The interior is a study in curving lines, with low-hanging circular chandeliers ringing the central dome, intricately tiled walls and a rich Persian carpet swirling across the floor. You enter to the sound of bird song, you pray in a luminous rotunda, and you emerge from the compound into a pine and cypress grove at the edge of upscale Parioli. Except when a train rumbles by, it is a lush, hushed precinct.

Maybe too hushed. Rome’s fast-growing Islamic community, many of them immigrants from Morocco, Bangladesh, Albania or Senegal, resides on the other side of town in gritty, bustling piazzas near the Termini rail station. For most Roman Muslims, attending Friday services in the Great Mosque would require taking a day off from work.

“The Great Mosque is a showpiece, a symbol, a place of pride,” notes Imam Yahya Pallavicini, president of COREIS (the Italian Islamic Religious Community). “But the city’s Muslim residents are more likely to pray at smaller unofficial neighborhood mosques, often located in private homes or garages.” On a typical Friday at the Great Mosque, hundreds gather in a space built for thousands.
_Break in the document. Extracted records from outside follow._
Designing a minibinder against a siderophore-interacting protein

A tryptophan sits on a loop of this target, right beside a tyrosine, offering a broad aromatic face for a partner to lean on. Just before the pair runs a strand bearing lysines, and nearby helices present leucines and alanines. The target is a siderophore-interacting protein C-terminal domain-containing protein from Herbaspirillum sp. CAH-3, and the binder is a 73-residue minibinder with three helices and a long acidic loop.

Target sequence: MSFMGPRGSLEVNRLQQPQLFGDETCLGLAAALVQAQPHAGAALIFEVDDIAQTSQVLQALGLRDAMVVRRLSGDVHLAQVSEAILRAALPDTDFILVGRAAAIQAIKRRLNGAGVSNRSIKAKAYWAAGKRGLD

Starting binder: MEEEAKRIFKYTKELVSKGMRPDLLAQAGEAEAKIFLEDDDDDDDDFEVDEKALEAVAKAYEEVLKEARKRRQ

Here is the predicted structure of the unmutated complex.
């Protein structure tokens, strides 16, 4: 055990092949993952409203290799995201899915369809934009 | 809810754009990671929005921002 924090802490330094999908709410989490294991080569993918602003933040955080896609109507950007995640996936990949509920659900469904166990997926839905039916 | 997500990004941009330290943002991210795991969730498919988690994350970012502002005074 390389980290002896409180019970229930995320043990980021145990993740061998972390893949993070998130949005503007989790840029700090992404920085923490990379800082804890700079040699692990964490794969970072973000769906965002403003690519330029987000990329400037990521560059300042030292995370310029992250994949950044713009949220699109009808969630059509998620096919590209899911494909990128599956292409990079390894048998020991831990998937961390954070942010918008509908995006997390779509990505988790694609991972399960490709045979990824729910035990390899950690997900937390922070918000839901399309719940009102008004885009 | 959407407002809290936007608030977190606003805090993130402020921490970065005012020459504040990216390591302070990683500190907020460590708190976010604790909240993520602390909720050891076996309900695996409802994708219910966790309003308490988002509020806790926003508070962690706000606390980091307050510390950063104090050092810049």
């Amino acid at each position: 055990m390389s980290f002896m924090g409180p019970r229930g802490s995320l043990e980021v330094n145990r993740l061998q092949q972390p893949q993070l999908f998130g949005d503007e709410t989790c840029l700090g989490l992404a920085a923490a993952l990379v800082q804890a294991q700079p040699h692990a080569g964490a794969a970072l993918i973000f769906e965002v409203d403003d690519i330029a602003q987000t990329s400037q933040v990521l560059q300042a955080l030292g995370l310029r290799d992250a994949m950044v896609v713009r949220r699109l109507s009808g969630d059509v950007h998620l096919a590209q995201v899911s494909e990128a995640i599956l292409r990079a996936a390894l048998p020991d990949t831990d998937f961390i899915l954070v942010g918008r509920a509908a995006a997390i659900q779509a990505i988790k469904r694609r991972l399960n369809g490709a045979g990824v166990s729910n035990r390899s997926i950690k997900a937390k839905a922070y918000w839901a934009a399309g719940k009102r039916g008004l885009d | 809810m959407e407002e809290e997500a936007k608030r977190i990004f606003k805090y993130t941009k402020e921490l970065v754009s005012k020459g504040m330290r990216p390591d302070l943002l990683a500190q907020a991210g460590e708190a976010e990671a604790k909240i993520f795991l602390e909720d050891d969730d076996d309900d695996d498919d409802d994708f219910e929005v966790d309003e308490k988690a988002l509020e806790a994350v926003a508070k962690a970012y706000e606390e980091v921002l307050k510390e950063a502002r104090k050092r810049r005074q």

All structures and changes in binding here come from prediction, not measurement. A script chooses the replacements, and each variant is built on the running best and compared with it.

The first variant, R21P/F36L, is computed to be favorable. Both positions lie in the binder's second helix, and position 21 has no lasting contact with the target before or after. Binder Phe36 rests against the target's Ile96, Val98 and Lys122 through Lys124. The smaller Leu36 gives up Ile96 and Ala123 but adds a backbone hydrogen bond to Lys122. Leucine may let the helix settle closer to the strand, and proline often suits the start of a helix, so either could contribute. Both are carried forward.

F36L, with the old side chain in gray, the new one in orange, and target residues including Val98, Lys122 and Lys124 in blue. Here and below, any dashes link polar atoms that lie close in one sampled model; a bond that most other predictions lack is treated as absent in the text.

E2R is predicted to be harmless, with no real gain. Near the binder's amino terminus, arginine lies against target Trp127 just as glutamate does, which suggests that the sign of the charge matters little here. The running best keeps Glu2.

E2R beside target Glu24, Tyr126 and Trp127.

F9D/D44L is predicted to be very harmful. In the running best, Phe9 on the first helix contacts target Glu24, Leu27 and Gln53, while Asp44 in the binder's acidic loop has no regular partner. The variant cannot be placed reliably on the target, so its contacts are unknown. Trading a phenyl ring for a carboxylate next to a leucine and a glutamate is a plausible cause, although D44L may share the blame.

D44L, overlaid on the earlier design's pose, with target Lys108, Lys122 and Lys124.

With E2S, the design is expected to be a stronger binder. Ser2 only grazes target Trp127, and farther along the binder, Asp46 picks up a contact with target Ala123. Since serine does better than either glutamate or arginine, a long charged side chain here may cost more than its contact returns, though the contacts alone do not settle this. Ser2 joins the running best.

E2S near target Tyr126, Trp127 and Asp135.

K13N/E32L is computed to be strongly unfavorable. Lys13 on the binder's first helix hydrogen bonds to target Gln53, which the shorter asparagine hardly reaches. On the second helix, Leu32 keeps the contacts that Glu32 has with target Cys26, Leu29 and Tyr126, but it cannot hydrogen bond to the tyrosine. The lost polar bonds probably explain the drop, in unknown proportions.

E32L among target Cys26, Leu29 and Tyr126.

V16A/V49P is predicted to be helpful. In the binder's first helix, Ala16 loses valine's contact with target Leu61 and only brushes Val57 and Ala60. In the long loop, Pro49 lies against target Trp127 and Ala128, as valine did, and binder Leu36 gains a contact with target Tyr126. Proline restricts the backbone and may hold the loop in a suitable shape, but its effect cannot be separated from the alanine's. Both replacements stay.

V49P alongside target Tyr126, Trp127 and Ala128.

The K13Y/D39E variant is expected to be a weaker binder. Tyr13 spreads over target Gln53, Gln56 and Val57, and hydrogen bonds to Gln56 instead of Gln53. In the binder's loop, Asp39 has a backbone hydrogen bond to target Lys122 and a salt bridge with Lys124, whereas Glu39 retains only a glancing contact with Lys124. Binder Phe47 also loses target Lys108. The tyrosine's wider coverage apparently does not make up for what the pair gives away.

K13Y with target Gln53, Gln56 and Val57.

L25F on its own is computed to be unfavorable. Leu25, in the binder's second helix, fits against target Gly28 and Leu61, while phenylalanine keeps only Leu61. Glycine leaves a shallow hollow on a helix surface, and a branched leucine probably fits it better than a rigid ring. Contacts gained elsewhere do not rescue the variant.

The difficulty that contemporary Muslims have in finding state-sanctioned Roman houses of worship brings to mind the plight of Rome’s first Christians. Unlike Jews and adherents of Mithras and Isis, Christians were violently persecuted — and some of Rome’s earliest churches, including St. Peter’s, are martyriums: sites where saints were slain for their beliefs. The churches of Santa Sabina, Santa Prassede, Santa Pudenziana and Sant’Agnese Fuori le Mura were also sanctified by suffering. With their crystalline mosaics and thin, pure light, these humbly elegant basilicas conjure the time when a strange, fervent, unyielding new cult rose from the ashes of empire.